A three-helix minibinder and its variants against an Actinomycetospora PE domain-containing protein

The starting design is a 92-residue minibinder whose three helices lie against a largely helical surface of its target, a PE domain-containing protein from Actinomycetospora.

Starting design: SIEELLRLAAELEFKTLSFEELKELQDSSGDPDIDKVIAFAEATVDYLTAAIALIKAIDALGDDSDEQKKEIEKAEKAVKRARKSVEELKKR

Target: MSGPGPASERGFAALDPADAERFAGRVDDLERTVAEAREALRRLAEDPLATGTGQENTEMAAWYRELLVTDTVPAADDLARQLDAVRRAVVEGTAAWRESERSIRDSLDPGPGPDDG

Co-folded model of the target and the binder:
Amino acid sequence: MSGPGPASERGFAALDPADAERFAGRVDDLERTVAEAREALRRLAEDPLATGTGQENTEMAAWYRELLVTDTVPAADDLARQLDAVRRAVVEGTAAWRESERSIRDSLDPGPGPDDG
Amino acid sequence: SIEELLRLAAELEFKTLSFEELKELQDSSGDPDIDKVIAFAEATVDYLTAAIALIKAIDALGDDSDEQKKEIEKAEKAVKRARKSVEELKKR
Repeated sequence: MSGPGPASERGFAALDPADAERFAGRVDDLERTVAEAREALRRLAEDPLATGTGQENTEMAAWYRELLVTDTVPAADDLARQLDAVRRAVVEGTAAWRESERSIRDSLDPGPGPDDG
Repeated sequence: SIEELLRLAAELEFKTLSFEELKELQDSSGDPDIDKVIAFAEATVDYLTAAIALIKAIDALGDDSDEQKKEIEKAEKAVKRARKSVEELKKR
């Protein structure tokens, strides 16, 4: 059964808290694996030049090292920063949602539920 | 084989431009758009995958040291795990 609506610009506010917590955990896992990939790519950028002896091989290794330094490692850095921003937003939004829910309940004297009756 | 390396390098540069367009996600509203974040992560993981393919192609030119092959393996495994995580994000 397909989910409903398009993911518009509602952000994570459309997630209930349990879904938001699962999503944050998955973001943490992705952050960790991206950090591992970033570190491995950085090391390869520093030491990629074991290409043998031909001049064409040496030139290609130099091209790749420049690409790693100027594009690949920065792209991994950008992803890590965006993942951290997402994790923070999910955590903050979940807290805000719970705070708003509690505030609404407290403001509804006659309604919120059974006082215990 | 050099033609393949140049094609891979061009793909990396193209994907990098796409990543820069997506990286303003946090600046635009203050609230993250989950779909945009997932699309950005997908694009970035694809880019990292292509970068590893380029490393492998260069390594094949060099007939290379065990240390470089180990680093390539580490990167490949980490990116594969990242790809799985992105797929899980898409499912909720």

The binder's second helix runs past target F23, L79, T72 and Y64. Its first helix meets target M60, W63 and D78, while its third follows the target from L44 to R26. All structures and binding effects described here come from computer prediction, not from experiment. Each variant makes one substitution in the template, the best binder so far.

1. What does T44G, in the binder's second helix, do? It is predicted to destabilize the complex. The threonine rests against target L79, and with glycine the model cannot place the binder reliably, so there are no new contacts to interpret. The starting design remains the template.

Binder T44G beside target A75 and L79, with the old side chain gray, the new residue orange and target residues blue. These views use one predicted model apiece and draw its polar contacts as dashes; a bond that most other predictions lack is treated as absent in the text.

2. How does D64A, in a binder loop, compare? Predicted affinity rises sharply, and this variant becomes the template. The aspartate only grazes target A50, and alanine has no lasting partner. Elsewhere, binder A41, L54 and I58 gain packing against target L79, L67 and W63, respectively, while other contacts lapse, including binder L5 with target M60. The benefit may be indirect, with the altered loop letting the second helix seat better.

==

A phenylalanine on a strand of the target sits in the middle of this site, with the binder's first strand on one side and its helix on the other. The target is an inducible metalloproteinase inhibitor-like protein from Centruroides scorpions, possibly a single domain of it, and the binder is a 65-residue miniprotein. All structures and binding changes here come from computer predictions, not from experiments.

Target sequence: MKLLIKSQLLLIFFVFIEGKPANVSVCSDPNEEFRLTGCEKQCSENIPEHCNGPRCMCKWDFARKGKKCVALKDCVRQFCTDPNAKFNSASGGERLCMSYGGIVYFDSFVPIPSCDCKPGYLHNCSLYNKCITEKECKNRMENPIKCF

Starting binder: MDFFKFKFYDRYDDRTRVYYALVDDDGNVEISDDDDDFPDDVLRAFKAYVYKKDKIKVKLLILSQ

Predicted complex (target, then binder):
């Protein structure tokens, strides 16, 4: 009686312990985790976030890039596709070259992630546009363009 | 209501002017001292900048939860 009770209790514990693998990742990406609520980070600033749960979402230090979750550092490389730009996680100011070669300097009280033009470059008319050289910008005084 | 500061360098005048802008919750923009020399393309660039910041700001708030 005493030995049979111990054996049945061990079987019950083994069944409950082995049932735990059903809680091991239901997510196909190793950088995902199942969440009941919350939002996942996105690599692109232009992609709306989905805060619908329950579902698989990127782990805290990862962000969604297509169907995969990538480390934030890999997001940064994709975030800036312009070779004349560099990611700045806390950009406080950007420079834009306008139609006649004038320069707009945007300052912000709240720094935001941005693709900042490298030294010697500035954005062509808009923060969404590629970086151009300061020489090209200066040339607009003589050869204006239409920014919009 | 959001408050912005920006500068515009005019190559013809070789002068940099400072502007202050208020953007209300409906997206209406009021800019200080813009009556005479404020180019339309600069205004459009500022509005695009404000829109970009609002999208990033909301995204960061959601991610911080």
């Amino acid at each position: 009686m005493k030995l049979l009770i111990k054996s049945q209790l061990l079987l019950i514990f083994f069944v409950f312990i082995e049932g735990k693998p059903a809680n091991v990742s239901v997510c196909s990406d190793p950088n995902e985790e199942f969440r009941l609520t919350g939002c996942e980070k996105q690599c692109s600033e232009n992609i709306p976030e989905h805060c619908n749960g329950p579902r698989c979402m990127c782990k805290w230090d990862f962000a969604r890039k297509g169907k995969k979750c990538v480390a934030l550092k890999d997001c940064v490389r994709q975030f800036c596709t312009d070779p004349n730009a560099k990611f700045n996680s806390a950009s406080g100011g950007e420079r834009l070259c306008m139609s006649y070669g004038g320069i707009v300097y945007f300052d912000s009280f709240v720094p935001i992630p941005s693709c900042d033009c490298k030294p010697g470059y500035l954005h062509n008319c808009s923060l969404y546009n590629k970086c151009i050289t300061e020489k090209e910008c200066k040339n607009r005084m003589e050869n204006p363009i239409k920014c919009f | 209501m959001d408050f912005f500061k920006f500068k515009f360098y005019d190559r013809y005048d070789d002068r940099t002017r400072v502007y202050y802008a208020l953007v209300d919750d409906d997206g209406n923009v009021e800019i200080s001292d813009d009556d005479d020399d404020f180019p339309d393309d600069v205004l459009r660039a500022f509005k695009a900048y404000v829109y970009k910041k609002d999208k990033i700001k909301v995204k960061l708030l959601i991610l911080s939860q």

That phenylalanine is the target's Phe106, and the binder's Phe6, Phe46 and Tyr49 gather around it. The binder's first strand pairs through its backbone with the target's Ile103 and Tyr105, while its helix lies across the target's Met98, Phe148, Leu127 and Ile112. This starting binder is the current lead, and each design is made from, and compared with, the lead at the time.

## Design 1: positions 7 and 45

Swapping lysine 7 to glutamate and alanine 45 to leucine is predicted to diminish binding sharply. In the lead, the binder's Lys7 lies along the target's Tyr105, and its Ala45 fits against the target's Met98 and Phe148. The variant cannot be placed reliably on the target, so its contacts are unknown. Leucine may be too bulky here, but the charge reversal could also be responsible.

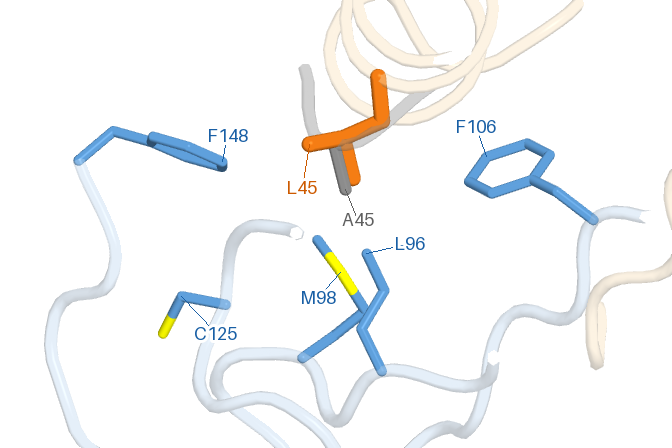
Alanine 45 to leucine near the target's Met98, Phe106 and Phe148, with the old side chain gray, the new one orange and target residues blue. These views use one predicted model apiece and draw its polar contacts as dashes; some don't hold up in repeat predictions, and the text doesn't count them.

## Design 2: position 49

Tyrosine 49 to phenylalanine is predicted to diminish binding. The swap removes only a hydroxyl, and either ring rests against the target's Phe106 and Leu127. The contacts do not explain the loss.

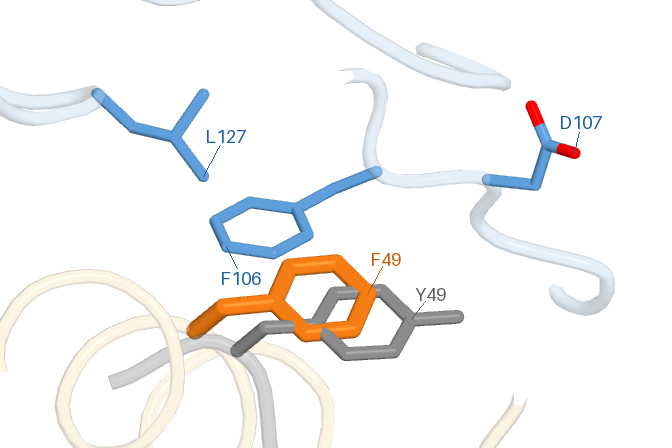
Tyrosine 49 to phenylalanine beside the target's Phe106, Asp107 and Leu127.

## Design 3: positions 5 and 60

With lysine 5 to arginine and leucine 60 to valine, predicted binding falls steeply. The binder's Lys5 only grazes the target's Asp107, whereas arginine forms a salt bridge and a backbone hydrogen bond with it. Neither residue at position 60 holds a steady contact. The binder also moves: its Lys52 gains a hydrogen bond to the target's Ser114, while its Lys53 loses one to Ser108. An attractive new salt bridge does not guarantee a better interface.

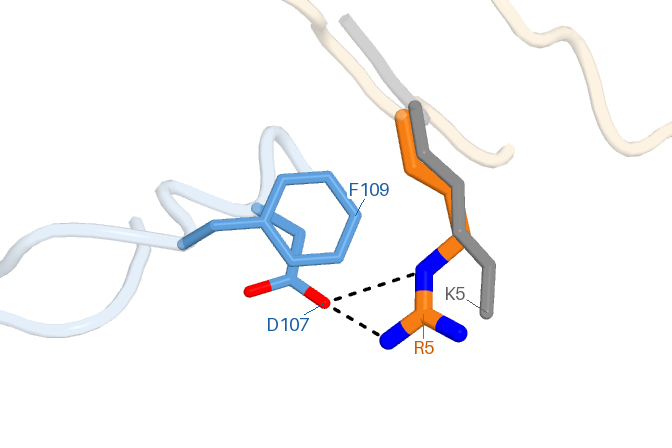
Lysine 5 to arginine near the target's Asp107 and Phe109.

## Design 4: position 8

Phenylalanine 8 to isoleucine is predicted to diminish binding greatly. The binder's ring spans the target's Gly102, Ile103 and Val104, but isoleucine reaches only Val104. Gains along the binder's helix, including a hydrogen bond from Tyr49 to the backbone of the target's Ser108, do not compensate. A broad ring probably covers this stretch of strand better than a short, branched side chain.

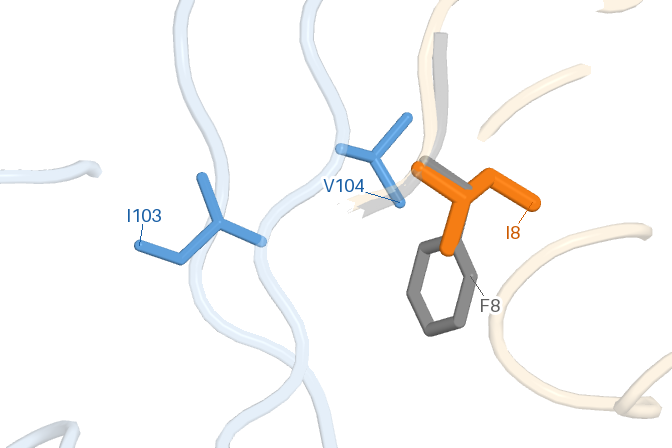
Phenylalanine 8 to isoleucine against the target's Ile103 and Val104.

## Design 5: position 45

## What is needed
From the records above, extract exactly and only the lines that begin at the line with "Binder T44G beside" and stop after the line with "2. How does".

## Answer space
Binder T44G beside target A75 and L79, with the old side chain gray, the new residue orange and target residues blue. These views use one predicted model apiece and draw its polar contacts as dashes; a bond that most other predictions lack is treated as absent in the text.

2. How does D64A, in a binder loop, compare? Predicted affinity rises sharply, and this variant becomes the template. The aspartate only grazes target A50, and alanine has no lasting partner. Elsewhere, binder A41, L54 and I58 gain packing against target L79, L67 and W63, respectively, while other contacts lapse, including binder L5 with target M60. The benefit may be indirect, with the altered loop letting the second helix seat better.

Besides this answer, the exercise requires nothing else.